What is being asked: Look through the entries below and show every line containing the word "against".
━━━━━━━━
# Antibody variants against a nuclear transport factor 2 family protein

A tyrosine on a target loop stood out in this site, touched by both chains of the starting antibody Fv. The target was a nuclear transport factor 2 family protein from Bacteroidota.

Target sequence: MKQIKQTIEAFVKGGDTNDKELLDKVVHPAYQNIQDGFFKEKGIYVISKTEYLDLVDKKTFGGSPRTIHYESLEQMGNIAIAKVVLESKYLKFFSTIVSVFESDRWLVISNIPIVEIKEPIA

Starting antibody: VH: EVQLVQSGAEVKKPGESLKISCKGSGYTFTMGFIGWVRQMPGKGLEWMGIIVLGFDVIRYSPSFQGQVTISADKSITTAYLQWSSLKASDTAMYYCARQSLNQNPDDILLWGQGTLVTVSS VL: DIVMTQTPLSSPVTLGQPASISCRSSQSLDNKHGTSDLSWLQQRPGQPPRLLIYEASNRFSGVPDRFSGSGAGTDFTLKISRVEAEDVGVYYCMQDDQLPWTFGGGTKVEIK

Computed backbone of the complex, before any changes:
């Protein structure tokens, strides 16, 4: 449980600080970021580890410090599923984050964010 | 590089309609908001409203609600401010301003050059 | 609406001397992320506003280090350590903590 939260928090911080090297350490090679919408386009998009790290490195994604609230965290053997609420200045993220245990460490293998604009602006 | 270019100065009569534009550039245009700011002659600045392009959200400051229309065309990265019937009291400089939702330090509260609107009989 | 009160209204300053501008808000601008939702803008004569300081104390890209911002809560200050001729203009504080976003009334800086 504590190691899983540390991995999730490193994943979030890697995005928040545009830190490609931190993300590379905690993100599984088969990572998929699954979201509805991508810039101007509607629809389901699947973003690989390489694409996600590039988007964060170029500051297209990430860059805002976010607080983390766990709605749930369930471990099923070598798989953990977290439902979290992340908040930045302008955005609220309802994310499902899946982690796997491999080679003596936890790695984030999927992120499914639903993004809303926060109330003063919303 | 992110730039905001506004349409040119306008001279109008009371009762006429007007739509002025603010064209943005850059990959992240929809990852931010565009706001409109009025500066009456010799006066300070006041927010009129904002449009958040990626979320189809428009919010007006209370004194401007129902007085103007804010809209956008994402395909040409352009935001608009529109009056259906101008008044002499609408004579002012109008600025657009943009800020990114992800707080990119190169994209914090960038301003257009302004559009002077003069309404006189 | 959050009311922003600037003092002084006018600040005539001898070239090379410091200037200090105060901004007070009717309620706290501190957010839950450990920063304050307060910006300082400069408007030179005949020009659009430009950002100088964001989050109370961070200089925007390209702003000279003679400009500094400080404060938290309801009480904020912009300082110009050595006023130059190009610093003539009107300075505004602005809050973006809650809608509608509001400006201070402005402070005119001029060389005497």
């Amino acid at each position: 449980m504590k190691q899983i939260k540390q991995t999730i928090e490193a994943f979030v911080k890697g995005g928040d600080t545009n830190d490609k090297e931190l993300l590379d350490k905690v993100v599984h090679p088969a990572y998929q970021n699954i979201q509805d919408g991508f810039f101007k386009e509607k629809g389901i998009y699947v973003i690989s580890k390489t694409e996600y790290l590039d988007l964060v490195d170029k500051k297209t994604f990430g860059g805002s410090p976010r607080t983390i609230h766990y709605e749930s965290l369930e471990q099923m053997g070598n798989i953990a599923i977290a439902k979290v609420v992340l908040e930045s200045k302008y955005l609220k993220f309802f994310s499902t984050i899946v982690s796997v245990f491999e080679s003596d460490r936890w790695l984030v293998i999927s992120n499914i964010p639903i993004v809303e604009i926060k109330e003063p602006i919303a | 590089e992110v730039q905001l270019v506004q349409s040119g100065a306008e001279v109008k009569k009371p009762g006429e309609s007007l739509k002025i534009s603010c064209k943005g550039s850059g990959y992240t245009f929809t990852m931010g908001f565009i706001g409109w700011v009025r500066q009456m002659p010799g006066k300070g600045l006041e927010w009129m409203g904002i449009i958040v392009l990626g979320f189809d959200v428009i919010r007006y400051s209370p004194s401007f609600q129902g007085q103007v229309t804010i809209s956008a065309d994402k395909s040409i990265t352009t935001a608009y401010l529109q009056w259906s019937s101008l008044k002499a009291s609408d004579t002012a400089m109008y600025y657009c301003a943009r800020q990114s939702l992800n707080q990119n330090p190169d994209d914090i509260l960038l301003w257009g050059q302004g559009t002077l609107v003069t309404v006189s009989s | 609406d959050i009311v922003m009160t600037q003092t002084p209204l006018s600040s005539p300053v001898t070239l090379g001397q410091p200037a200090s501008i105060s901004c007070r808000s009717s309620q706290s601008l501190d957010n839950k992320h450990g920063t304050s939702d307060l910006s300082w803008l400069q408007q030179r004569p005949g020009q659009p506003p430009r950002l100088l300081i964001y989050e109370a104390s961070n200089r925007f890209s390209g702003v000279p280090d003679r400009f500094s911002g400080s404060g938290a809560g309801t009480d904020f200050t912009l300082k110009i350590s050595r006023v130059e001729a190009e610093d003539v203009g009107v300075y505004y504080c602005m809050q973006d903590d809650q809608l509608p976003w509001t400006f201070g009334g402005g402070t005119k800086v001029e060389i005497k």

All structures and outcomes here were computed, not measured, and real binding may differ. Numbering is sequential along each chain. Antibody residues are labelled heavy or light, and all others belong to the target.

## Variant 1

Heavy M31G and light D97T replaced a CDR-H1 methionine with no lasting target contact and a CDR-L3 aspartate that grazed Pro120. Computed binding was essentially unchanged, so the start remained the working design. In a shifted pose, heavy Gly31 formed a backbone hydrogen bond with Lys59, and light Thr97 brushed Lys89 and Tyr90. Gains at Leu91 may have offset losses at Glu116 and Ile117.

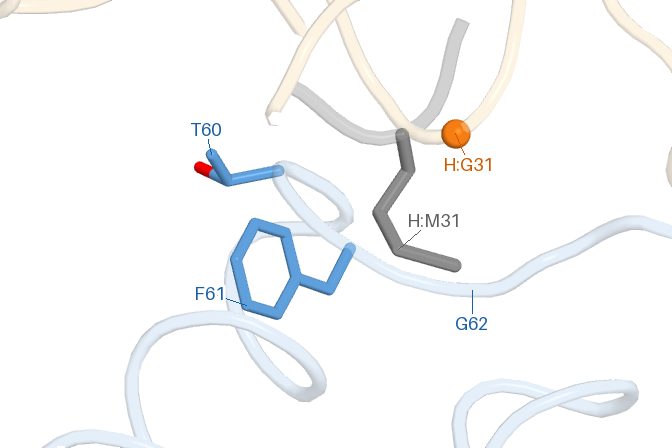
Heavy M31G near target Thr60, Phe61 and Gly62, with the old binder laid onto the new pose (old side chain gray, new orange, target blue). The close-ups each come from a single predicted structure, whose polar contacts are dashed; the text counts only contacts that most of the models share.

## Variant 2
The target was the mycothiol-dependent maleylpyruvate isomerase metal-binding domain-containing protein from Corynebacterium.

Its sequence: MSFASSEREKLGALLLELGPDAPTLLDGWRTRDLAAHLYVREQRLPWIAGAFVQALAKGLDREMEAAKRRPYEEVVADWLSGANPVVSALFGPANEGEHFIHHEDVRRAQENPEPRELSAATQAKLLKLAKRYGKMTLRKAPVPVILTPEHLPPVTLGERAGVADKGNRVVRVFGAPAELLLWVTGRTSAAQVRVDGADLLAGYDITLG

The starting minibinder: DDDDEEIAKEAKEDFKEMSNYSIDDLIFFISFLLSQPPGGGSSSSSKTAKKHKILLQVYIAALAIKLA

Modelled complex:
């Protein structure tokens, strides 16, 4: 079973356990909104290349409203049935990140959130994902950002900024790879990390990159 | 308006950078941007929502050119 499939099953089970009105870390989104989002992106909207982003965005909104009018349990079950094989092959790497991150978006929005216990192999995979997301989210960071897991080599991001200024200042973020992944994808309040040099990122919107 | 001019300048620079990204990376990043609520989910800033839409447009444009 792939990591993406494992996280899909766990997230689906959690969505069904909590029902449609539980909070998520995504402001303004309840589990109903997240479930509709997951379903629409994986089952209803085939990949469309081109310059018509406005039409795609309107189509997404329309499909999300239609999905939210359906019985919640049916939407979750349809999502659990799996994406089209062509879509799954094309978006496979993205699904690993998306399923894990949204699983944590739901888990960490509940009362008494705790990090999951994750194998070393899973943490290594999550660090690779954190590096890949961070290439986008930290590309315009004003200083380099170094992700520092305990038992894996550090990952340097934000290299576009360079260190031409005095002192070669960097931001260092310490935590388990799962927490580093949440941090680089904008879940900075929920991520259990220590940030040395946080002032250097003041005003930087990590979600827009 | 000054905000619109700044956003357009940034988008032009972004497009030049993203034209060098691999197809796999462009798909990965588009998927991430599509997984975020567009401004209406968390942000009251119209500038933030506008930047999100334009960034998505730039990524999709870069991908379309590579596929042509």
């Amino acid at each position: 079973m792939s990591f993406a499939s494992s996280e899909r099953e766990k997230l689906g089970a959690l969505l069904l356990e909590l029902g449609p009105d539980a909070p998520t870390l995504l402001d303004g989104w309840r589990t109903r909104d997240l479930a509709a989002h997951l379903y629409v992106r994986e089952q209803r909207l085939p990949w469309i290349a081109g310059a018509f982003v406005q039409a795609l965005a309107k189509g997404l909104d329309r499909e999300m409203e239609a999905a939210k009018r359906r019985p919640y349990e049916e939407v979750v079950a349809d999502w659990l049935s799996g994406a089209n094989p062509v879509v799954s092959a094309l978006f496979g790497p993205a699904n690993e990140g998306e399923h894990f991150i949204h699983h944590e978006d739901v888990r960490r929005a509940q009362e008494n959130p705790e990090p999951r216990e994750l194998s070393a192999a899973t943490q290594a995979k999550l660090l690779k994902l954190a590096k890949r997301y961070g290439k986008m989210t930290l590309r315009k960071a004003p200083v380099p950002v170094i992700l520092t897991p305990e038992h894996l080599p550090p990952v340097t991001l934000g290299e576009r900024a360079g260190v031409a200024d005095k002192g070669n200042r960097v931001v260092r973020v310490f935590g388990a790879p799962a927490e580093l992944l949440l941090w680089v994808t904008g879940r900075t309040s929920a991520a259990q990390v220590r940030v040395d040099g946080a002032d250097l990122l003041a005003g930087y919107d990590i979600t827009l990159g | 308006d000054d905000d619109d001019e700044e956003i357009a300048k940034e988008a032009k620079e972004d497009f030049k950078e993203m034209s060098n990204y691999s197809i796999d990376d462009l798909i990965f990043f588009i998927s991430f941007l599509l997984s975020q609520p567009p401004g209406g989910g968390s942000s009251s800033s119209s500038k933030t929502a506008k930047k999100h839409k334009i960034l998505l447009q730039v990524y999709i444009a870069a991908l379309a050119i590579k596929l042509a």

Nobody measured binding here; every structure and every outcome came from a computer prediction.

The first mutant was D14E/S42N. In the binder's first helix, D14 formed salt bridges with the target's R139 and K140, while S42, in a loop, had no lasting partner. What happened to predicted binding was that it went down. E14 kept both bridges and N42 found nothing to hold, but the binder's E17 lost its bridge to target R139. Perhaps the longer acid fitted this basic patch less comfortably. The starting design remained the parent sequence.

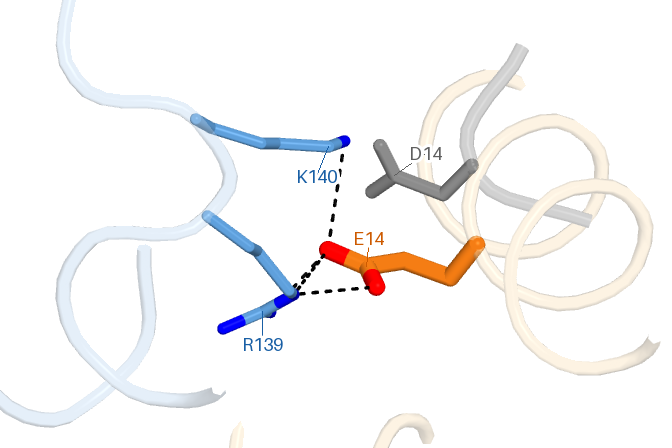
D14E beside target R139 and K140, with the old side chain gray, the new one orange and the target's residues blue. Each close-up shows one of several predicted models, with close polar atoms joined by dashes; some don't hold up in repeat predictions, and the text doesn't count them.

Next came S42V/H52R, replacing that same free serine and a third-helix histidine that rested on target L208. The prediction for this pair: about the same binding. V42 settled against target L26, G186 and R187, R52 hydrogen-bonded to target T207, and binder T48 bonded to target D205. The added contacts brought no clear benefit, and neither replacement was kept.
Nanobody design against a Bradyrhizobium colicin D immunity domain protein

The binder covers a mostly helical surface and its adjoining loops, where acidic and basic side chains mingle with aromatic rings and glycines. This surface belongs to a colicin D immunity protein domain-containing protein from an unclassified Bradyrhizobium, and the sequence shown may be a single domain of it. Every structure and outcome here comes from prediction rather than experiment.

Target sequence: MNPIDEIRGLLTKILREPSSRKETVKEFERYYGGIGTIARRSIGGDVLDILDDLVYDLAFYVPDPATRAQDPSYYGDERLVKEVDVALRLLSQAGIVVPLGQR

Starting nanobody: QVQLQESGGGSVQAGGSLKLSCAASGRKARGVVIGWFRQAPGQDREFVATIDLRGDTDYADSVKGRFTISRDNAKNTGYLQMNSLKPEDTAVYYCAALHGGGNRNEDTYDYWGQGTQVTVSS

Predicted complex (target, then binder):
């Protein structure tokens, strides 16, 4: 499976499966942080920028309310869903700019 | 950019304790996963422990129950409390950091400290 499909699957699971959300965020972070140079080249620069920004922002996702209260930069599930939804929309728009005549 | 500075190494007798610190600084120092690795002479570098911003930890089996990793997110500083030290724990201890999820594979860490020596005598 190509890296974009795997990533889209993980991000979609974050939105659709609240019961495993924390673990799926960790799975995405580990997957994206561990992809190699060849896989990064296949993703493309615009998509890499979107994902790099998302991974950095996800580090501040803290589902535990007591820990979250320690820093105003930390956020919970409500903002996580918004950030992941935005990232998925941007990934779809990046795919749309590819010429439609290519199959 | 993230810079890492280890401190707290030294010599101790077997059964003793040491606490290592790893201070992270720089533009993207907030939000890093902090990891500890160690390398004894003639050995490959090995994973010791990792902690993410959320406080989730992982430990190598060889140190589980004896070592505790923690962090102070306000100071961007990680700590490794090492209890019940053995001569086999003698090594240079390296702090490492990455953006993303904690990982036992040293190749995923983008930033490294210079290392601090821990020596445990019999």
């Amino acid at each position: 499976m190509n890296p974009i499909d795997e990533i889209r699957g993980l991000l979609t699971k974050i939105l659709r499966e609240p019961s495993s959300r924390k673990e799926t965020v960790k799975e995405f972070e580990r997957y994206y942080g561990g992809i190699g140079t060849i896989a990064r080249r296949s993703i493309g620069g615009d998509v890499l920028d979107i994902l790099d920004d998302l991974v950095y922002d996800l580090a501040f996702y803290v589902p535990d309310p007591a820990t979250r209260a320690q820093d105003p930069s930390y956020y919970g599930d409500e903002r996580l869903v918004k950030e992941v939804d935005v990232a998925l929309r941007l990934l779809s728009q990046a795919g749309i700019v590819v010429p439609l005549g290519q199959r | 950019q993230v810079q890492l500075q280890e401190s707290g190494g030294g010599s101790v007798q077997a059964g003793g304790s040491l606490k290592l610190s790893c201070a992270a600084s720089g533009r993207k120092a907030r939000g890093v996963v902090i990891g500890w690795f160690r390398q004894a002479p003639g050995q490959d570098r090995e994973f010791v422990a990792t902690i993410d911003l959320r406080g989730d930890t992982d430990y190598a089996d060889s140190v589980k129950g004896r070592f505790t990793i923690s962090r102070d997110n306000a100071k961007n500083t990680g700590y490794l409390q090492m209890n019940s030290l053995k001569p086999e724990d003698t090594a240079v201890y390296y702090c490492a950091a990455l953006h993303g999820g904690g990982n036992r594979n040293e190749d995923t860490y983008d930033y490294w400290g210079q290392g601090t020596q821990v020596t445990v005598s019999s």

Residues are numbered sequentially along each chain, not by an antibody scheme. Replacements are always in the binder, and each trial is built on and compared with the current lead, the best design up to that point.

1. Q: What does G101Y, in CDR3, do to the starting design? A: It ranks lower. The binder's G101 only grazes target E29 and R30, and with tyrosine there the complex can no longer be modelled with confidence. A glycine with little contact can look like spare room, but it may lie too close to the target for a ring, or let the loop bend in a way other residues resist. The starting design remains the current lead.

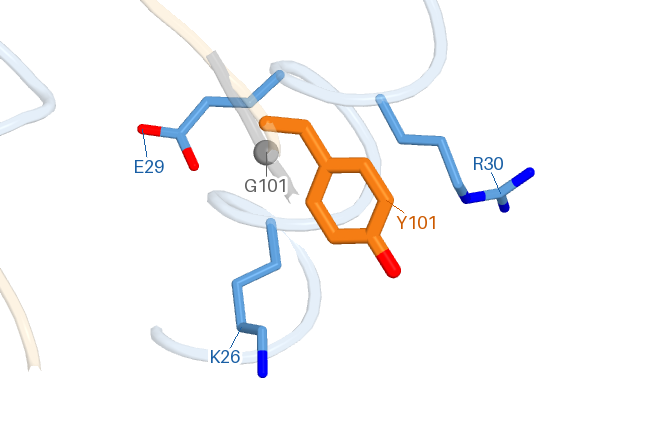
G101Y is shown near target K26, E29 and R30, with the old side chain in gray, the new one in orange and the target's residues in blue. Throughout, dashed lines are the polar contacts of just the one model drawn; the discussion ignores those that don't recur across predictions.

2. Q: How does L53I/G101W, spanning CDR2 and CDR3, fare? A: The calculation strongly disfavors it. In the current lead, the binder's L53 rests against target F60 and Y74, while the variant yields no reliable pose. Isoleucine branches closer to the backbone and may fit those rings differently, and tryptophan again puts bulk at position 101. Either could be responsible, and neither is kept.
━━━━━━━━
Task result:
# Antibody variants against a nuclear transport factor 2 family protein
Next came S42V/H52R, replacing that same free serine and a third-helix histidine that rested on target L208. The prediction for this pair: about the same binding. V42 settled against target L26, G186 and R187, R52 hydrogen-bonded to target T207, and binder T48 bonded to target D205. The added contacts brought no clear benefit, and neither replacement was kept.
Nanobody design against a Bradyrhizobium colicin D immunity domain protein
2. Q: How does L53I/G101W, spanning CDR2 and CDR3, fare? A: The calculation strongly disfavors it. In the current lead, the binder's L53 rests against target F60 and Y74, while the variant yields no reliable pose. Isoleucine branches closer to the backbone and may fit those rings differently, and tryptophan again puts bulk at position 101. Either could be responsible, and neither is kept.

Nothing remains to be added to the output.